The anthropology of dessert.

Most of the places I’ve been (all over the United States and in parts of Europe), people tend to like eating sweets and other assorted ‘light’ foods after a typical meal. I’m curious as to how universal this is in the dining habits of non-Western cultures, and what sort of explanations have been put forth for this.

As an anthropology undergrad, I’m moderately acquainted with Marvin Harris’ idea of ‘protein sparing’, or some term like it, where people will eat carbohydrates with protein so that the body uses the carbohydrates for energy, instead of processing the proteins for that — thus saving the proteins for building stuff.

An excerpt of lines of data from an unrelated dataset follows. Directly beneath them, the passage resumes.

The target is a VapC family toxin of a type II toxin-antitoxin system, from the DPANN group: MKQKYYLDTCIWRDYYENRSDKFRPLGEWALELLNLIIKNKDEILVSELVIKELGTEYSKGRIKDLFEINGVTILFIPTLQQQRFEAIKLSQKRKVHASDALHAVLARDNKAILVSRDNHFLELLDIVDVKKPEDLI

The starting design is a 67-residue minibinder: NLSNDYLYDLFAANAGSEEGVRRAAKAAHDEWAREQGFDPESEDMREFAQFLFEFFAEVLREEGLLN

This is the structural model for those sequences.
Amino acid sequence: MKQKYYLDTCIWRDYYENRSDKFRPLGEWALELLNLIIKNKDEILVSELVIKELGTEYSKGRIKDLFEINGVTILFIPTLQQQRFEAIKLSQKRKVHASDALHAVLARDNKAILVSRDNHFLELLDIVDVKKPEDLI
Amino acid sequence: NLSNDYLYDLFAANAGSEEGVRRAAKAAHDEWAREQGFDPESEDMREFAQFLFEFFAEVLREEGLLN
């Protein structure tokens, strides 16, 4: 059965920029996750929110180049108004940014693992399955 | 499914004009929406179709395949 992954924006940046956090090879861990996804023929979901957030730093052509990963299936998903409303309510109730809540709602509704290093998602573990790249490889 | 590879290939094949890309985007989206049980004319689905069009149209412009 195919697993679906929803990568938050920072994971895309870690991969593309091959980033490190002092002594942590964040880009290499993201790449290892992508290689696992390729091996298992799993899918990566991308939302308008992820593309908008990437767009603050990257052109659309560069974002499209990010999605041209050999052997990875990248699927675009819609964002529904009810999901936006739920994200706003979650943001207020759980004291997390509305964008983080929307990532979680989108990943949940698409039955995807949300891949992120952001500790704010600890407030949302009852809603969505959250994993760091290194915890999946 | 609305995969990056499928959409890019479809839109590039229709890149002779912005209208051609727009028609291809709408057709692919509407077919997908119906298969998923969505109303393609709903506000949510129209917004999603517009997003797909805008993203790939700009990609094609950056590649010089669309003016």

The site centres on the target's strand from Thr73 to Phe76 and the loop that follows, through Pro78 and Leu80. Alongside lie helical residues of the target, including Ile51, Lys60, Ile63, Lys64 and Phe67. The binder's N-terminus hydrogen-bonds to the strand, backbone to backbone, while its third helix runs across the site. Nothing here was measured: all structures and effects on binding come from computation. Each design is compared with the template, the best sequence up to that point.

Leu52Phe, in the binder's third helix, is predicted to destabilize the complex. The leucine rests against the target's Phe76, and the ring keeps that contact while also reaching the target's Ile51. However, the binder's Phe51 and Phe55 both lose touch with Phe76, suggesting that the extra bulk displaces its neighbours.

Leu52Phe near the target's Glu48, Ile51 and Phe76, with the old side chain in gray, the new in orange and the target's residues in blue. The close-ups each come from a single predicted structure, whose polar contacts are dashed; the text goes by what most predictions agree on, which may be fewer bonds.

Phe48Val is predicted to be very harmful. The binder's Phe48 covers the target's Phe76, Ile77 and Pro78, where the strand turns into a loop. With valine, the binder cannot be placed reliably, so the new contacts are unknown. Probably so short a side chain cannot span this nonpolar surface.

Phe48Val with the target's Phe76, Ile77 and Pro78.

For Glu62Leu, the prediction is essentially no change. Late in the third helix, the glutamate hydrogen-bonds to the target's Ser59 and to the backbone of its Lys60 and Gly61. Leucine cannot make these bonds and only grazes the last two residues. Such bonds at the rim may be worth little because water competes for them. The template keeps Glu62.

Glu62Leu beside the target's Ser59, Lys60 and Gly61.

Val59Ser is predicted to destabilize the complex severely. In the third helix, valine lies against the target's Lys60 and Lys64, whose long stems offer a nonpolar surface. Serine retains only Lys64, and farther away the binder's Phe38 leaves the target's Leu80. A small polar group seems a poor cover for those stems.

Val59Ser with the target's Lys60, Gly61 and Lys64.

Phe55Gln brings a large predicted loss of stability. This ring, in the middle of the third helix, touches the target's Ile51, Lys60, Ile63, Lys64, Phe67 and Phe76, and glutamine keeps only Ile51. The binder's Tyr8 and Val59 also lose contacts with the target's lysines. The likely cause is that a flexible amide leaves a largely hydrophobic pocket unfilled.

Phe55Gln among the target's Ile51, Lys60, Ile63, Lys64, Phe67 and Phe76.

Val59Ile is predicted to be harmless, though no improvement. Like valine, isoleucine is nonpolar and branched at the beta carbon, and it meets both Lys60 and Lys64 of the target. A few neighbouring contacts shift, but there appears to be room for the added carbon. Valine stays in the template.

Does that explain why I feel like I haven’t eaten a complete meal unless I follow it with something sweet, or are there other explanations?

I don’t have answer, but I do find your question interesting.

Myself, I find certain meals seem to trigger a craving for sweets at the end. Indian food being one of them. I like lots of kinds of spicy foods, but Indian food always leaves me wanting something sweet to finish up.

1.) I’m a big fan of Harris, but I don’t recall a theory of “protein sparing”, or any discussion by him of dessert. Is it my failing memory, and this is someplace like Good to Eat and I forgot it? Or is it in some obscure work of his (I’ve read all his major books)?

2.) Dessert isn’t always sweet stuff. Sometimes people have cheese as a “dessert”

3.) When I ate out with Chinese folk at a Chinese restaurant (and they ordered REAL Chinese food, that wasn’t on the menu) they had Swet Bean Soup as dessert. I don’t know if that’s traditional, though, or influenced by Western habits.
4.) Reading this, I couldn’t help but think of the Gary Larson cartoon “The Origin of Dessert”. It shows a caveman lokking at the remains of the feast. Standing atop one bone is a lizard.

But I guess that’d be protein, wouldn’t it?

I’m pretty sure I read it in ‘Good to Eat’, but I’m not entirely sure. Something about a group of Amazonian hunter-gatherers (mayhaps the Yanamamö? They get mentioned a lot by cultural anthropologists.) alternating bites of meat with bites of plaintain, or something like that, and the author suggesting that it may be to save the protein calories for building bodily structures, while the carbohydrate calories go to fuel the body. I think the author called it the ‘protein sparing effect’, but my memory fails me. It’s been a summer since I’ve read that book; I’ll have to look through it again.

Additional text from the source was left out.